# [INFORMATION SHOWN]
•••

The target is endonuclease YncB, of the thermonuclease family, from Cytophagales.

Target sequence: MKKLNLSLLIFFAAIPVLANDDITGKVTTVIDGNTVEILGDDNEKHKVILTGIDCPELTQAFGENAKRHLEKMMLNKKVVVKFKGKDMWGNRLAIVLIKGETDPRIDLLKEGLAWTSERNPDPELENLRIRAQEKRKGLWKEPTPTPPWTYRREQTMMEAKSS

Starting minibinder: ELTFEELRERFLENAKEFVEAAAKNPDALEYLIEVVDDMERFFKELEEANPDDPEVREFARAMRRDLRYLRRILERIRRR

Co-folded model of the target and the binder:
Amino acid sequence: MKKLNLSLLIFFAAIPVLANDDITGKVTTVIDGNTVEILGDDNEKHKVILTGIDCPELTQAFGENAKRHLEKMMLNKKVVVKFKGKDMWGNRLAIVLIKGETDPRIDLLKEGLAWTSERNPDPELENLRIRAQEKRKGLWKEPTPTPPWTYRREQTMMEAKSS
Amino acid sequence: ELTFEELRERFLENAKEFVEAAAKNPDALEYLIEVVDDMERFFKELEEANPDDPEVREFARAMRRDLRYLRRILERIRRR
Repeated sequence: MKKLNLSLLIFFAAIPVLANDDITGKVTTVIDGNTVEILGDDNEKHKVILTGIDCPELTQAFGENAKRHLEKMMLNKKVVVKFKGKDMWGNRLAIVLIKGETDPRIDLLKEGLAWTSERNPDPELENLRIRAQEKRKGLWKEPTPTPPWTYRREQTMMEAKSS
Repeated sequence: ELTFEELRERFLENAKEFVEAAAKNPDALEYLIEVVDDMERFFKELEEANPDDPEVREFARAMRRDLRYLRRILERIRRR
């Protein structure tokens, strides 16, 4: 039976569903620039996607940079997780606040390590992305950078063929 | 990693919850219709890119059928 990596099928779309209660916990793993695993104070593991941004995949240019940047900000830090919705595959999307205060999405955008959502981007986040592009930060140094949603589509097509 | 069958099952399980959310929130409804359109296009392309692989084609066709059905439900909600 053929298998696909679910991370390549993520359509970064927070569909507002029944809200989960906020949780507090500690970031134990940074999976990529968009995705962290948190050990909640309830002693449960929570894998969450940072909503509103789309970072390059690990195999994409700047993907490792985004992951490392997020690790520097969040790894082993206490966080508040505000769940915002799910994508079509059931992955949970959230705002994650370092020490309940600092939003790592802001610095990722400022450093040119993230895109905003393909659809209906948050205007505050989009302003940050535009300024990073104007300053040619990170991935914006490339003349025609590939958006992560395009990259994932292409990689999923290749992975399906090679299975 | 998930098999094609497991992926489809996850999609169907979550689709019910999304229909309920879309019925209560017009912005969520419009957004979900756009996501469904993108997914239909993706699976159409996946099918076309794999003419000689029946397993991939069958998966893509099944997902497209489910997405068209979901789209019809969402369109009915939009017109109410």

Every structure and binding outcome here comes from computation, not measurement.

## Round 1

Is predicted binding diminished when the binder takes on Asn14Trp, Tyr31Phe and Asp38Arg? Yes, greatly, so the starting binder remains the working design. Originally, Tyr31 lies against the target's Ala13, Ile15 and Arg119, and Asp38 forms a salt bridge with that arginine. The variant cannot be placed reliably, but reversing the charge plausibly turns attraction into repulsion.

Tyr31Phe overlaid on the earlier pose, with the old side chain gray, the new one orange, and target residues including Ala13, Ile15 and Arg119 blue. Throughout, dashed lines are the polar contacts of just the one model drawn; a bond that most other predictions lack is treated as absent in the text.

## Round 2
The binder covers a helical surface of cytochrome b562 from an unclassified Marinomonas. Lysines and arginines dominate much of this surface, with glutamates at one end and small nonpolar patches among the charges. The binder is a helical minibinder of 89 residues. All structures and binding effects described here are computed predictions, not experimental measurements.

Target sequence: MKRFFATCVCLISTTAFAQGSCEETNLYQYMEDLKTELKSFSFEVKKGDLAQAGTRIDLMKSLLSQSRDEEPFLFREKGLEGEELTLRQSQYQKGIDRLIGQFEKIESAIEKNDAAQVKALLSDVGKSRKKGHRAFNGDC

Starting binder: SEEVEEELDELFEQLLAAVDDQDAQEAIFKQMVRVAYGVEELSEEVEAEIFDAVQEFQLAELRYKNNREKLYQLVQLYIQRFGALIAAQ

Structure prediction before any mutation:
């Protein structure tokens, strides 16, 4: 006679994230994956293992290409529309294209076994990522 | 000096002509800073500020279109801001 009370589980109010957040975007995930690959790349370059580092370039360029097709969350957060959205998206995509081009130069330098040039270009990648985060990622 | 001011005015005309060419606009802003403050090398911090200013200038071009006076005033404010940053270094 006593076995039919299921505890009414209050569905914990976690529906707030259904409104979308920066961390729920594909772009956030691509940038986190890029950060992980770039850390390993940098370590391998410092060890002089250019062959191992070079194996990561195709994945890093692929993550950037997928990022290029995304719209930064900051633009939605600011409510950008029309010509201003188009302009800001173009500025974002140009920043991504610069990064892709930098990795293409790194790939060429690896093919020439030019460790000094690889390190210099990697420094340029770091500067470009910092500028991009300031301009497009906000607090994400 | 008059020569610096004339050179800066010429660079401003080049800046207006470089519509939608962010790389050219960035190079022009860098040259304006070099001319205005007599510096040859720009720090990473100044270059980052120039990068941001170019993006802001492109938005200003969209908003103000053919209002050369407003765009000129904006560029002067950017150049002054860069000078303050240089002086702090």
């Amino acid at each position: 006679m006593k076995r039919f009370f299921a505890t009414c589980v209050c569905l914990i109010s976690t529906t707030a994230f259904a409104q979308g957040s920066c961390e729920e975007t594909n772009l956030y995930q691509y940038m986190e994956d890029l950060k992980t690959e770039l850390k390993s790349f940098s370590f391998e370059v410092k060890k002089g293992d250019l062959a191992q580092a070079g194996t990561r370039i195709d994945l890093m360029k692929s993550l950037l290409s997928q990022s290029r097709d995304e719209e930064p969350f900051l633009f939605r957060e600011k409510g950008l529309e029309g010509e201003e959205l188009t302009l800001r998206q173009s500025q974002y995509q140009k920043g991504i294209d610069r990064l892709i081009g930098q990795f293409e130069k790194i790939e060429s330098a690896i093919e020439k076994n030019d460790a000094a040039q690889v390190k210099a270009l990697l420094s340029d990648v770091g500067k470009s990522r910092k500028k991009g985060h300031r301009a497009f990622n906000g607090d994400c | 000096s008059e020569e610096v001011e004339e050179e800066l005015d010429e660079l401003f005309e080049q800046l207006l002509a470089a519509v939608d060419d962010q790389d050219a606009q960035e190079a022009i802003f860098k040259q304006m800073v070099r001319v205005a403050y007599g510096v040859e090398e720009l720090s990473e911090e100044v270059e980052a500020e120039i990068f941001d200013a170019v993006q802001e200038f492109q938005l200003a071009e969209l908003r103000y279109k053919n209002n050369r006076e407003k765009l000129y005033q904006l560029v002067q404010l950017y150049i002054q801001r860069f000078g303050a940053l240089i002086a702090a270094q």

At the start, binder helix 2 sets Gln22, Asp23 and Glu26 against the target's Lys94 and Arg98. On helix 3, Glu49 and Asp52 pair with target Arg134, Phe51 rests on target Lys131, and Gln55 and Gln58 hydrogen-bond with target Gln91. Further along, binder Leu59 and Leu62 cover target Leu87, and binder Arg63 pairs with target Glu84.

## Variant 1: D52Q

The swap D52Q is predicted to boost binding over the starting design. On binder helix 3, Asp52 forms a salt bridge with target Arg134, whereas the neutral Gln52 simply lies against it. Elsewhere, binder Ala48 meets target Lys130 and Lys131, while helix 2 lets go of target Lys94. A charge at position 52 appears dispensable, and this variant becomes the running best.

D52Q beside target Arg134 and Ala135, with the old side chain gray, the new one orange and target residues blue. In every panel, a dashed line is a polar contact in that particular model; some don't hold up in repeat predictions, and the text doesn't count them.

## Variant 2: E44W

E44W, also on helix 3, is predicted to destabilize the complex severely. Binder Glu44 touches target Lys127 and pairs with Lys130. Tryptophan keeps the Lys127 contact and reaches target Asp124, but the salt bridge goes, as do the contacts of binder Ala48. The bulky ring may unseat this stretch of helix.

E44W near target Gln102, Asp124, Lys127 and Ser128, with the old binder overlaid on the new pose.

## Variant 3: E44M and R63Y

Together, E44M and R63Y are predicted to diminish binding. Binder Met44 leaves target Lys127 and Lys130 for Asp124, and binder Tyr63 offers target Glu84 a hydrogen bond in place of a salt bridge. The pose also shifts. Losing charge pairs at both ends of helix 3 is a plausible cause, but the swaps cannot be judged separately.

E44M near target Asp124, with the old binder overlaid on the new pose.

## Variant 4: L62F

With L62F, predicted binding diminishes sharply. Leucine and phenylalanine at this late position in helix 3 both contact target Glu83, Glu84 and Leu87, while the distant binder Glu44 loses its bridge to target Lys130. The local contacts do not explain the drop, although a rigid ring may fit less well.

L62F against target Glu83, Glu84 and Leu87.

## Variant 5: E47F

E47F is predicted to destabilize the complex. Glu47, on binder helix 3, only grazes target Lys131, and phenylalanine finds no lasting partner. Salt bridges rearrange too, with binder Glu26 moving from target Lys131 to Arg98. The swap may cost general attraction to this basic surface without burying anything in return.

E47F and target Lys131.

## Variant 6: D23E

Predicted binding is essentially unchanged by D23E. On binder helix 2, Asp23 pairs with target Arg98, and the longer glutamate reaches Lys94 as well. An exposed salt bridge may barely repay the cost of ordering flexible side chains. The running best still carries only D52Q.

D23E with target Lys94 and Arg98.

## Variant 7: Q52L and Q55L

•••

# [TASK DIRECTIONS]
Take each line above that contains "reaches" and copy it out.

# [SOLUTION TO THIS TASK]
E44W, also on helix 3, is predicted to destabilize the complex severely. Binder Glu44 touches target Lys127 and pairs with Lys130. Tryptophan keeps the Lys127 contact and reaches target Asp124, but the salt bridge goes, as do the contacts of binder Ala48. The bulky ring may unseat this stretch of helix.
Predicted binding is essentially unchanged by D23E. On binder helix 2, Asp23 pairs with target Arg98, and the longer glutamate reaches Lys94 as well. An exposed salt bridge may barely repay the cost of ordering flexible side chains. The running best still carries only D52Q.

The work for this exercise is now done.